■ PROMPT ■
The task calls for the count of lines containing "aromatic" in these records, given as a number with no other words.

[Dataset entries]
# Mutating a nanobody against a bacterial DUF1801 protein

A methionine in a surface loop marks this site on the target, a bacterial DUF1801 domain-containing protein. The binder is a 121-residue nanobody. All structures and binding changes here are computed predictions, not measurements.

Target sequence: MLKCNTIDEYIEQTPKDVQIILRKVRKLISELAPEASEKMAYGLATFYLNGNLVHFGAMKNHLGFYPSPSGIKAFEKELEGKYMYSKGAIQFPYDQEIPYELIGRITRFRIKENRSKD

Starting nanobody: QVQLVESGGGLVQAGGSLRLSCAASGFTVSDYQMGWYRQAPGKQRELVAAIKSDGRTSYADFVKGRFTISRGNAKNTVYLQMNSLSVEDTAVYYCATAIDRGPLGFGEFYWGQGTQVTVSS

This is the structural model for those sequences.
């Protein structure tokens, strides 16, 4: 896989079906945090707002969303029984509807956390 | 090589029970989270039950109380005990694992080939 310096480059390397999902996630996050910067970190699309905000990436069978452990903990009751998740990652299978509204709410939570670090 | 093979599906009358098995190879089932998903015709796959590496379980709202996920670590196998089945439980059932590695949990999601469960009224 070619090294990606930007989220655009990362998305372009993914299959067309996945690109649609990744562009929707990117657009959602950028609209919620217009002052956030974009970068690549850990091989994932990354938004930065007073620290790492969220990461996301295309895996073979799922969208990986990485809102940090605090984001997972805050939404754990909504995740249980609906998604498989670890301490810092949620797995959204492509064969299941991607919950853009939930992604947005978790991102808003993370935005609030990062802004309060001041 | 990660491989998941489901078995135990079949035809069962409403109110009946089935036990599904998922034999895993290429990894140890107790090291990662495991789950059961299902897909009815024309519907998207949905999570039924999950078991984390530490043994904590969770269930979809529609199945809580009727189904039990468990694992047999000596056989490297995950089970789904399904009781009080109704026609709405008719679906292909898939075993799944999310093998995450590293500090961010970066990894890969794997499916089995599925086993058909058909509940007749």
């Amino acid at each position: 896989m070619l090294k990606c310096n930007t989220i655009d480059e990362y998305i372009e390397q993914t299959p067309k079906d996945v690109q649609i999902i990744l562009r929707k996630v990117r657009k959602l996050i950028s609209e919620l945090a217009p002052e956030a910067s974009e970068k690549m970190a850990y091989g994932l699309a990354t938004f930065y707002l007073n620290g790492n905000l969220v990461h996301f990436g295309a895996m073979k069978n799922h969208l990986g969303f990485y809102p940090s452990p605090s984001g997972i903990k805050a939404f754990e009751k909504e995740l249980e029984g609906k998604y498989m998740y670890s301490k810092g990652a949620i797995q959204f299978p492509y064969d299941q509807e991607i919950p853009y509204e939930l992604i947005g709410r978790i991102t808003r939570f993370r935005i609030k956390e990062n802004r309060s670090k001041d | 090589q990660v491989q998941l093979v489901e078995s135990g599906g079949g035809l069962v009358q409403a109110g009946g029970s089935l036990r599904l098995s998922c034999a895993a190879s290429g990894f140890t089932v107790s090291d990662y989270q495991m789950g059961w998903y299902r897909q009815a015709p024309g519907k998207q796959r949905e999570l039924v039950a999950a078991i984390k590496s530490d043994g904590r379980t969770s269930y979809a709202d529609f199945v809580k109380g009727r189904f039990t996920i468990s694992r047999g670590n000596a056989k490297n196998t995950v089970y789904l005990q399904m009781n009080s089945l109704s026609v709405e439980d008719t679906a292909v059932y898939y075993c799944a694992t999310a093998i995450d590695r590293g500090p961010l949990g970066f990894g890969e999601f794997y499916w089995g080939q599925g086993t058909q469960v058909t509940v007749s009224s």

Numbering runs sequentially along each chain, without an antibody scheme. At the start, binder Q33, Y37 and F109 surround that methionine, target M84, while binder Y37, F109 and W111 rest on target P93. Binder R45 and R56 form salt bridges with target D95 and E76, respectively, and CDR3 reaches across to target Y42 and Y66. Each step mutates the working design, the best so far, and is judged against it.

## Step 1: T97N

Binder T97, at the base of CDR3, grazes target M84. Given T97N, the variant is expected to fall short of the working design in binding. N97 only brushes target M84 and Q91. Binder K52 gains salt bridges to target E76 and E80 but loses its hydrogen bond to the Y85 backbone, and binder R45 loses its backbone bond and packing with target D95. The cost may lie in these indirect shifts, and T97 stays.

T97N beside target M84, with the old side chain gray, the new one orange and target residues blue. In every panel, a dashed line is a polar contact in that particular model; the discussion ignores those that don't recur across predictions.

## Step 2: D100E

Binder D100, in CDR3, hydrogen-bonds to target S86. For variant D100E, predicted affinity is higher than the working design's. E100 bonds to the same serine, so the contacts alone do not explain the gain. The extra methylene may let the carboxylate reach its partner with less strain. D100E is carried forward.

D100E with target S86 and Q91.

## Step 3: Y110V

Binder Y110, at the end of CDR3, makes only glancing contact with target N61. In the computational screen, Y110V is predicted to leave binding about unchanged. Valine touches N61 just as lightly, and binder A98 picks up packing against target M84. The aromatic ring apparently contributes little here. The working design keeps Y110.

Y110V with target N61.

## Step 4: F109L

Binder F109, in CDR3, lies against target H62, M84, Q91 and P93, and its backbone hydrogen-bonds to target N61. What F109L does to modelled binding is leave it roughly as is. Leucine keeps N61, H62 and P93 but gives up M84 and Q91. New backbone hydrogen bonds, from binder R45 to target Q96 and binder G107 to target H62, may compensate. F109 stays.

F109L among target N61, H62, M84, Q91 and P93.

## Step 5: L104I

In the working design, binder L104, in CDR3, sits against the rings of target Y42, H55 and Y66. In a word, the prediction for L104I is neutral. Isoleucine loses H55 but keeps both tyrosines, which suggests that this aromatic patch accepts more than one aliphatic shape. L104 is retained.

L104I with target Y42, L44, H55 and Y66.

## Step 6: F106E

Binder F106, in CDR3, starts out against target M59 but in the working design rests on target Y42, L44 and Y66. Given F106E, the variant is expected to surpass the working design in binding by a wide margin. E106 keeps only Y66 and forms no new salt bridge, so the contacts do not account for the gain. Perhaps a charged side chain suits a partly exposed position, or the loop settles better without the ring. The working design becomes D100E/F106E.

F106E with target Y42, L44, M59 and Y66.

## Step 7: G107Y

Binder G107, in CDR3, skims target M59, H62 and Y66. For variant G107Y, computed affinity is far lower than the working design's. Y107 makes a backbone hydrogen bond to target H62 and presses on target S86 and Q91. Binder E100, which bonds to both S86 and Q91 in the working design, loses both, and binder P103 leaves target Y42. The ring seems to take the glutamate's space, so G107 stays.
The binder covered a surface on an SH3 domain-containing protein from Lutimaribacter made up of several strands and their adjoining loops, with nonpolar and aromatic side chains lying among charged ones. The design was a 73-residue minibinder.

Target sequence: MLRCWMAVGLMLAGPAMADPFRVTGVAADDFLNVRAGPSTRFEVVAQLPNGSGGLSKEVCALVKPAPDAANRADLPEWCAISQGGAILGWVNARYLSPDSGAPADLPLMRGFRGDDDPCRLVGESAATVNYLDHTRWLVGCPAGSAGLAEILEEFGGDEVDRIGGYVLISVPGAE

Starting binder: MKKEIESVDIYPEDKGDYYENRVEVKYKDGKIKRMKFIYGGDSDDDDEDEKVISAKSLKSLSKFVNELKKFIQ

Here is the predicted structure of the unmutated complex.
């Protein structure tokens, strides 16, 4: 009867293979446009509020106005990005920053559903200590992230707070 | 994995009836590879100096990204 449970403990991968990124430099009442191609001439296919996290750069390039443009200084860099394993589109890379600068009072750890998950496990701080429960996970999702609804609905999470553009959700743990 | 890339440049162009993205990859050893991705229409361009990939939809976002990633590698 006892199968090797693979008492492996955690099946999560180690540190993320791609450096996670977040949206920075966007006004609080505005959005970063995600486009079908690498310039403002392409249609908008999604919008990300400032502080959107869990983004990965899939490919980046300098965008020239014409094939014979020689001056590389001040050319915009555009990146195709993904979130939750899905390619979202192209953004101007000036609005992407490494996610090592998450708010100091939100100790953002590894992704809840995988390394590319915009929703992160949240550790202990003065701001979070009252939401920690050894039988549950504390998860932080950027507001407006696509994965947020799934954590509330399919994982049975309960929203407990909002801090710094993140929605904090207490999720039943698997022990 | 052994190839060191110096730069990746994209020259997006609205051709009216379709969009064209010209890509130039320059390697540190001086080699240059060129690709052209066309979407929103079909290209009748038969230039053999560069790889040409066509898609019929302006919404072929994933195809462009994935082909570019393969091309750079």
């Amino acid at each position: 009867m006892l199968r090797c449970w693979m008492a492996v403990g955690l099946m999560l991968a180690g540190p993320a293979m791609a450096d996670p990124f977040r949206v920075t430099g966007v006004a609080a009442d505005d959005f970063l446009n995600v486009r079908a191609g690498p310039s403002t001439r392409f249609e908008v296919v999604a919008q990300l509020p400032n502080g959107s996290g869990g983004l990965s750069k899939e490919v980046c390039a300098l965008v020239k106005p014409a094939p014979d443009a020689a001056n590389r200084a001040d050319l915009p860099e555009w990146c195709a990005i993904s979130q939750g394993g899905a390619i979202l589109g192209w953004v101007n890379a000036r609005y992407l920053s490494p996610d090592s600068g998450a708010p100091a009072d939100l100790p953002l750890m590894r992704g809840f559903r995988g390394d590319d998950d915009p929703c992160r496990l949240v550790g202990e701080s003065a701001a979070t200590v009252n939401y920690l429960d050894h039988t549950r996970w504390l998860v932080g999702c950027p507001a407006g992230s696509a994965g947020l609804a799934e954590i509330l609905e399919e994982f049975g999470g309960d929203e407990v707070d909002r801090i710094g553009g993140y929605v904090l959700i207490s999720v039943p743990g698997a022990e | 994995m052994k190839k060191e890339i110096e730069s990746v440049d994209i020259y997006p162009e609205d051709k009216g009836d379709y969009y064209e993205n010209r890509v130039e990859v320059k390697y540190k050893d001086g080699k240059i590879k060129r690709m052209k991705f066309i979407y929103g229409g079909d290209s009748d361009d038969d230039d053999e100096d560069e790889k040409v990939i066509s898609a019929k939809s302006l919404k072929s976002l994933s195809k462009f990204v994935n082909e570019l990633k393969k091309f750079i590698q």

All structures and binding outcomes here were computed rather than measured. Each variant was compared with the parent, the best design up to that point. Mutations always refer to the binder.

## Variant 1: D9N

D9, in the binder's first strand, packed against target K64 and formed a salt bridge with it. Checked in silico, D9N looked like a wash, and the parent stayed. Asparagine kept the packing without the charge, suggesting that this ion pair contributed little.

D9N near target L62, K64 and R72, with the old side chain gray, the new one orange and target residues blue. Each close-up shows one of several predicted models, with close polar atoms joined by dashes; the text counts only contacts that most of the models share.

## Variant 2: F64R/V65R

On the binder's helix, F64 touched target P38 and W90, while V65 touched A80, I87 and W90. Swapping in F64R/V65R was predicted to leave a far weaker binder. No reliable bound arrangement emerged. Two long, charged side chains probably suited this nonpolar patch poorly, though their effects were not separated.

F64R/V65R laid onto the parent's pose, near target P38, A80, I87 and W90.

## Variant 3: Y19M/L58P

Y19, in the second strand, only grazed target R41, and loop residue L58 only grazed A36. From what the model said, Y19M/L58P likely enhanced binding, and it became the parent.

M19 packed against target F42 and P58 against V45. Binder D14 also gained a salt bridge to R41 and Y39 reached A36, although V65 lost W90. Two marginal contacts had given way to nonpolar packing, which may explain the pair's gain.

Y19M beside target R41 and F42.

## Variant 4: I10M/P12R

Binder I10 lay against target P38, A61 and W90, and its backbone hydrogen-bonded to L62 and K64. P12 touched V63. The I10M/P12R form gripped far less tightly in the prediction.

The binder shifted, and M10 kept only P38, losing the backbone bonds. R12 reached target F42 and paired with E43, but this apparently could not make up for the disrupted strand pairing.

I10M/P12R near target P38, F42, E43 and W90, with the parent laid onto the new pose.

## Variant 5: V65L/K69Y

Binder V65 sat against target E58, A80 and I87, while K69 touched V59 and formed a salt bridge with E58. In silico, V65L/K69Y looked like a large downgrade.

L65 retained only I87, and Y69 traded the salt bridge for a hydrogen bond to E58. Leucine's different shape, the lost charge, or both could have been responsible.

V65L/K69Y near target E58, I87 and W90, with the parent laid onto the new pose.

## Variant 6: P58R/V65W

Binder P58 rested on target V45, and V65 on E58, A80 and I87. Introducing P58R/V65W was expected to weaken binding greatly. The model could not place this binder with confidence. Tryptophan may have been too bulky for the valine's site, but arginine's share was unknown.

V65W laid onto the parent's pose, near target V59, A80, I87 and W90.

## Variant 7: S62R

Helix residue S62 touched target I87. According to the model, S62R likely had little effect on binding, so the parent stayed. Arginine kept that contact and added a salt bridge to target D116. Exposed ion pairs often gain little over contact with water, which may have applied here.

■ EXPECTED ANSWER ■
3